On the last day of school in the eighth grade, Walker was assaulted. After the attack, he said he cried the whole bus trip home while classmates laughed at his stuttering.
 
"I still remember that guy's name. I Google him today. Sometimes (I) go on Facebook, looking for him. I haven't found him yet," Walker said to audience laughter.
 
That summer, he swore off ever being bullied again and began a radical daily regimen of thousands of push-ups and sit-ups.
 
"From the eighth grade to the ninth grade, (I went) from being the worse athlete in my family and the worse athlete in my school to being one of the fastest kids in the state of Georgia," he said. "All of a sudden, I was getting these football scholarships from all over the country."
 
Walker has delivered his message of faith and determination to servicemembers at more than 50 U.S. military installations.

The kinship he feels with troops is somewhat psychological. He described football as the coping mechanism he used for years to deal with mental illness. But he said the thrilling rush he felt on the field, not unlike the adrenaline Soldiers undergo in combat, is unsustainable in regular life.
 
"(After) football, I didn't have that coping mechanism anymore," he said. "Now, the illness is going to start showing itself to the public.

"When you bring that 'zone' off of that field of play into your home or into the streets, it scares people," he said. "They don't understand it."

Walker told Soldiers that after his football career, he ignored his loved ones, who pleaded with him to seek help for his restless and troubling behaviors. One day, Walker even grabbed his gun in a rage to go confront and murder a deliveryman whom he said had wronged him.
 
Driving his car to meet the man, he said he was tormented within himself for being weak.
 
"People need to quit disrespecting you like this, Herschel. People aren't going to do you like this anymore," Walker recalled of the incident. "These voices going off in my head -- I thought I was losing my mind. All of a sudden, I started to pray: 'God, I need your help. I need you to help me before I do something stupid.'"

When he arrived, he parked the car, placed his hand on the gun and walked to the man's truck. As he approached, he said a religious bumper sticker on the back of the man's vehicle diffused his fury.
 
"That calmed me down," Walker said. "I went back (home). I (admitted) 'I do have a problem.'"
 
He said a trusted friend and pastor led him back to the Christian faith by which his mother had raised him. Then, doctors told him he had the symptoms of a multiple personality disorder. Walker said he did not want to believe it. To this day, he said, he doesn't remember certain games, experiences and whole periods of his life, including winning the Heisman Trophy.

But Walker checked into a state hospital and eventually came to terms with the nature of his problems.
 
"I started seeing the light," he told the Soldiers. "I'm here to tell you to see the light. Don't think that because you go to a hospital or because you say you have a problem that you are less of a person.

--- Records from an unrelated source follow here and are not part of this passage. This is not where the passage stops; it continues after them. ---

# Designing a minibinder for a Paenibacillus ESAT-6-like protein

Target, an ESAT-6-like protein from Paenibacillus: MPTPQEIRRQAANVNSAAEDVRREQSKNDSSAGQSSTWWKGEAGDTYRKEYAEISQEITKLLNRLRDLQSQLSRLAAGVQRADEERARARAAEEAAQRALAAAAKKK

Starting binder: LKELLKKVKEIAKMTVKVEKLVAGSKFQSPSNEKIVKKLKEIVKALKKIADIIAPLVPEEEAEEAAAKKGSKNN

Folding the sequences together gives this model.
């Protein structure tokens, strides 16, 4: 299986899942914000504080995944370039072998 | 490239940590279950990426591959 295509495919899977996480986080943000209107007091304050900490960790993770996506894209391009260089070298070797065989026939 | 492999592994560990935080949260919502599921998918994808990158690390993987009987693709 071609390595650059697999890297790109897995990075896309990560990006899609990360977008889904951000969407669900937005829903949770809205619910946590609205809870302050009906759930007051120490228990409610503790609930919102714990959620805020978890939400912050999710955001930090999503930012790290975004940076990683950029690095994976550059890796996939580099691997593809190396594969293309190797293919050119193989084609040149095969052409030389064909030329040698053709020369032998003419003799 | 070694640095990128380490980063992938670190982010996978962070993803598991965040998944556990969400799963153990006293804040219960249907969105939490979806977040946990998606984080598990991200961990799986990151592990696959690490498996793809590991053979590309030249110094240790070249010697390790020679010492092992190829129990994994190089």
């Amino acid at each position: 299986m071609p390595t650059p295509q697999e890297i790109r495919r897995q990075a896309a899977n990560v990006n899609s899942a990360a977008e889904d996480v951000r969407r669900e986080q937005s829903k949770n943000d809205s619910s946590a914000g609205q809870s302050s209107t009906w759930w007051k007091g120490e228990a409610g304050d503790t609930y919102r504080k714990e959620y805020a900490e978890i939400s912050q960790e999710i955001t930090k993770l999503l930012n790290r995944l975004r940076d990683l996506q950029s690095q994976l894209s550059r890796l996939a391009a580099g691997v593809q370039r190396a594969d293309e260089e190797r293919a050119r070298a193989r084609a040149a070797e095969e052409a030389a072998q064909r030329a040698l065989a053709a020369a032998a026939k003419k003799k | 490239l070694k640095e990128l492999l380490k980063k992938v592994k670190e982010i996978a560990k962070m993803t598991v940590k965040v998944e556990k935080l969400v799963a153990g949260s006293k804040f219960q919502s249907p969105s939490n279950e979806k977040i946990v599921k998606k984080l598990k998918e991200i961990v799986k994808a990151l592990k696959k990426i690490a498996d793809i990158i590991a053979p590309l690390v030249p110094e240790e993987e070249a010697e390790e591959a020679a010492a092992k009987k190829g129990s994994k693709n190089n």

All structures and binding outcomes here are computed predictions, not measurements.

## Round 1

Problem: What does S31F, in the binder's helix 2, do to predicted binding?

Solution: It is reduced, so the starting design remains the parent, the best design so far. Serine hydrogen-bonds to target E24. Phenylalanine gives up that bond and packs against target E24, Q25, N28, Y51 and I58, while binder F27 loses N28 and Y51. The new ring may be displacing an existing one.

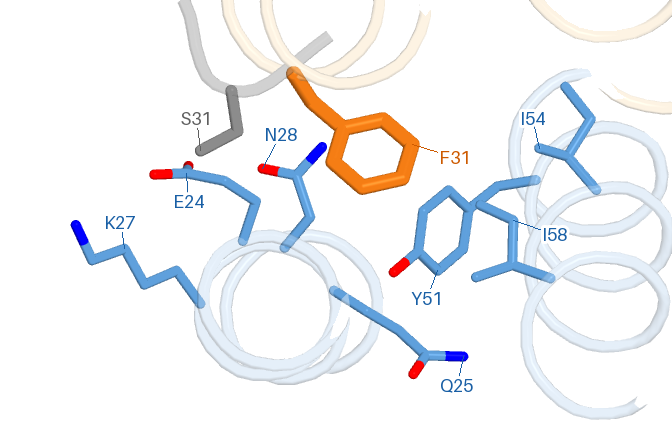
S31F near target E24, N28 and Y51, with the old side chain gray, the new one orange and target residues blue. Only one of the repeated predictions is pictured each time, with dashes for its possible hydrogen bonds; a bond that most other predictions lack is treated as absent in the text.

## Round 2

"I never knew how lost I was until I went to the hospital … and found other people struggling like I was," he added. "If you are struggling, you are not alone. If you are struggling, if you are hurting, don't be ashamed. I'm not ashamed."

The speaking engagement concluded with MacDonald inviting Soldiers to the front to meet Walker. Soldiers rushed the stage and stood in line for more than an hour with footballs, hats and other items waiting for Walker to autograph them.
 
After the event, Sgt. 1st Class Nathan Easterling, Headquarters and Headquarters Battalion, 10th Mountain Division (LI), said Walker's story about the challenges he faced in life was very inspirational.

"I can say from all the years I served in the military that (his) story was the best (briefing), class or session I have ever sat through," Easterling said. "It was a great honor to have a chance to hear Mr. Walker speak."
 
Spec. Donald Hosea III, also of HHBN, said Walker's speech helped him understand how adversity affects people from all walks of life.
 
"It showed me that everyone has problems, no matter how successful," Hosea said. "I think we as Soldiers should recognize when we have a problem and understand that we are never alone, and it is OK to get help."